_Task prompt_
Word for word, the records below are to be set down again.

_Records to use_

┄┄┄┄┄┄

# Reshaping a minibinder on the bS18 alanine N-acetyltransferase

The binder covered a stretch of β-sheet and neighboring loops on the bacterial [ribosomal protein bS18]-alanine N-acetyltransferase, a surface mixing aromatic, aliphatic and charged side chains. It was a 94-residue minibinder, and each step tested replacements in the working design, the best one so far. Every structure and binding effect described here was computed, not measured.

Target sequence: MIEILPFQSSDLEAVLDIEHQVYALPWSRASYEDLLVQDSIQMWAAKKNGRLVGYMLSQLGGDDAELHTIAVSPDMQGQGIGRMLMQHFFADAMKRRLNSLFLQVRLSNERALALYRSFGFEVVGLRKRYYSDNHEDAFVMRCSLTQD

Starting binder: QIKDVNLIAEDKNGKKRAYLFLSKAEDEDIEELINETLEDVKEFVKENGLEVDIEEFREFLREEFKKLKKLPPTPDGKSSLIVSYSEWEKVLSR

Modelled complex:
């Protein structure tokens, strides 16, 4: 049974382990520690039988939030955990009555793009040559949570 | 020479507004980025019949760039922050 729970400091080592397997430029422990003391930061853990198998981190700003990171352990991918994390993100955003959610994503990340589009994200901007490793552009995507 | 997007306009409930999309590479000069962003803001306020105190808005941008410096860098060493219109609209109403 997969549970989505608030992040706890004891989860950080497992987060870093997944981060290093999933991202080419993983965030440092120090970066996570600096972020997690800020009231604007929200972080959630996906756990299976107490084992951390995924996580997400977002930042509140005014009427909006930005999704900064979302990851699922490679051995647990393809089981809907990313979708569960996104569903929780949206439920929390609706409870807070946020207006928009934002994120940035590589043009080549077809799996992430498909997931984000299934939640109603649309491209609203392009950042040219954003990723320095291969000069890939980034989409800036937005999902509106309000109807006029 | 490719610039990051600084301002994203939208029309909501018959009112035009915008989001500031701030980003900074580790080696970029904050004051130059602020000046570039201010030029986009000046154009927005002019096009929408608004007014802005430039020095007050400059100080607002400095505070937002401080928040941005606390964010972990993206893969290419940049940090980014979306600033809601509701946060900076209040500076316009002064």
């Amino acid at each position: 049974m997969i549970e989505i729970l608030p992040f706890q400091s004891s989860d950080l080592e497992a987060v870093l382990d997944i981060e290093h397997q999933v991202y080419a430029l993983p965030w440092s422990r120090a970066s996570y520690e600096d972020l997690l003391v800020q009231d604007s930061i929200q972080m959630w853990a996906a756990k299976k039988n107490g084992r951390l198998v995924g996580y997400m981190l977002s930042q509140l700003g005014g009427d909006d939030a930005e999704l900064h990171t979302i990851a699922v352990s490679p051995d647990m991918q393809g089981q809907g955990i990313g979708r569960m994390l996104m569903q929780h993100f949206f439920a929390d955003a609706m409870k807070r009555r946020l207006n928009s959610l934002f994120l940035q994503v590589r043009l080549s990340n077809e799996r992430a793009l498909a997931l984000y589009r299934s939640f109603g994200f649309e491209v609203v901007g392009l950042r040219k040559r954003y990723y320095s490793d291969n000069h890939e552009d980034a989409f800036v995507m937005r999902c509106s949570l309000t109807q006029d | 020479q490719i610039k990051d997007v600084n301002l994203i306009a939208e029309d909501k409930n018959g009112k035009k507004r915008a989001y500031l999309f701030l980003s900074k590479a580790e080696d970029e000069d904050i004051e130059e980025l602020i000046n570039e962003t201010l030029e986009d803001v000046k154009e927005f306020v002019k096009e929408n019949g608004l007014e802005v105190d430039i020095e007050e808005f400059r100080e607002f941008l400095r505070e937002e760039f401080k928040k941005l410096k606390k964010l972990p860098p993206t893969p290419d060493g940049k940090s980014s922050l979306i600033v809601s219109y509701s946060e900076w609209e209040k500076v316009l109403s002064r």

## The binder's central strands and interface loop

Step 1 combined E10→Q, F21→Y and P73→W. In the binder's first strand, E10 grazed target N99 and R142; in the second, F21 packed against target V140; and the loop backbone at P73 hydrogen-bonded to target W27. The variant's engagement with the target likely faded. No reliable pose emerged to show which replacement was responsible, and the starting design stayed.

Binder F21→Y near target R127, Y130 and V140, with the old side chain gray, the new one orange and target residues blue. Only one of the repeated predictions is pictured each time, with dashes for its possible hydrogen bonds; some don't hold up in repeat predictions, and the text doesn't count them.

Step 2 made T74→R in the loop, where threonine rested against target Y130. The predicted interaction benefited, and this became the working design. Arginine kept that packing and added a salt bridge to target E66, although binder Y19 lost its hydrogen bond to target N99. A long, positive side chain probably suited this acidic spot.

┄┄┄┄┄┄

_Answer to this exercise_
# Reshaping a minibinder on the bS18 alanine N-acetyltransferase

The binder covered a stretch of β-sheet and neighboring loops on the bacterial [ribosomal protein bS18]-alanine N-acetyltransferase, a surface mixing aromatic, aliphatic and charged side chains. It was a 94-residue minibinder, and each step tested replacements in the working design, the best one so far. Every structure and binding effect described here was computed, not measured.

Target sequence: MIEILPFQSSDLEAVLDIEHQVYALPWSRASYEDLLVQDSIQMWAAKKNGRLVGYMLSQLGGDDAELHTIAVSPDMQGQGIGRMLMQHFFADAMKRRLNSLFLQVRLSNERALALYRSFGFEVVGLRKRYYSDNHEDAFVMRCSLTQD

Starting binder: QIKDVNLIAEDKNGKKRAYLFLSKAEDEDIEELINETLEDVKEFVKENGLEVDIEEFREFLREEFKKLKKLPPTPDGKSSLIVSYSEWEKVLSR

Modelled complex:
């Protein structure tokens, strides 16, 4: 049974382990520690039988939030955990009555793009040559949570 | 020479507004980025019949760039922050 729970400091080592397997430029422990003391930061853990198998981190700003990171352990991918994390993100955003959610994503990340589009994200901007490793552009995507 | 997007306009409930999309590479000069962003803001306020105190808005941008410096860098060493219109609209109403 997969549970989505608030992040706890004891989860950080497992987060870093997944981060290093999933991202080419993983965030440092120090970066996570600096972020997690800020009231604007929200972080959630996906756990299976107490084992951390995924996580997400977002930042509140005014009427909006930005999704900064979302990851699922490679051995647990393809089981809907990313979708569960996104569903929780949206439920929390609706409870807070946020207006928009934002994120940035590589043009080549077809799996992430498909997931984000299934939640109603649309491209609203392009950042040219954003990723320095291969000069890939980034989409800036937005999902509106309000109807006029 | 490719610039990051600084301002994203939208029309909501018959009112035009915008989001500031701030980003900074580790080696970029904050004051130059602020000046570039201010030029986009000046154009927005002019096009929408608004007014802005430039020095007050400059100080607002400095505070937002401080928040941005606390964010972990993206893969290419940049940090980014979306600033809601509701946060900076209040500076316009002064």
């Amino acid at each position: 049974m997969i549970e989505i729970l608030p992040f706890q400091s004891s989860d950080l080592e497992a987060v870093l382990d997944i981060e290093h397997q999933v991202y080419a430029l993983p965030w440092s422990r120090a970066s996570y520690e600096d972020l997690l003391v800020q009231d604007s930061i929200q972080m959630w853990a996906a756990k299976k039988n107490g084992r951390l198998v995924g996580y997400m981190l977002s930042q509140l700003g005014g009427d909006d939030a930005e999704l900064h990171t979302i990851a699922v352990s490679p051995d647990m991918q393809g089981q809907g955990i990313g979708r569960m994390l996104m569903q929780h993100f949206f439920a929390d955003a609706m409870k807070r009555r946020l207006n928009s959610l934002f994120l940035q994503v590589r043009l080549s990340n077809e799996r992430a793009l498909a997931l984000y589009r299934s939640f109603g994200f649309e491209v609203v901007g392009l950042r040219k040559r954003y990723y320095s490793d291969n000069h890939e552009d980034a989409f800036v995507m937005r999902c509106s949570l309000t109807q006029d | 020479q490719i610039k990051d997007v600084n301002l994203i306009a939208e029309d909501k409930n018959g009112k035009k507004r915008a989001y500031l999309f701030l980003s900074k590479a580790e080696d970029e000069d904050i004051e130059e980025l602020i000046n570039e962003t201010l030029e986009d803001v000046k154009e927005f306020v002019k096009e929408n019949g608004l007014e802005v105190d430039i020095e007050e808005f400059r100080e607002f941008l400095r505070e937002e760039f401080k928040k941005l410096k606390k964010l972990p860098p993206t893969p290419d060493g940049k940090s980014s922050l979306i600033v809601s219109y509701s946060e900076w609209e209040k500076v316009l109403s002064r």

## The binder's central strands and interface loop

Step 1 combined E10→Q, F21→Y and P73→W. In the binder's first strand, E10 grazed target N99 and R142; in the second, F21 packed against target V140; and the loop backbone at P73 hydrogen-bonded to target W27. The variant's engagement with the target likely faded. No reliable pose emerged to show which replacement was responsible, and the starting design stayed.

Binder F21→Y near target R127, Y130 and V140, with the old side chain gray, the new one orange and target residues blue. Only one of the repeated predictions is pictured each time, with dashes for its possible hydrogen bonds; some don't hold up in repeat predictions, and the text doesn't count them.

Step 2 made T74→R in the loop, where threonine rested against target Y130. The predicted interaction benefited, and this became the working design. Arginine kept that packing and added a salt bridge to target E66, although binder Y19 lost its hydrogen bond to target N99. A long, positive side chain probably suited this acidic spot.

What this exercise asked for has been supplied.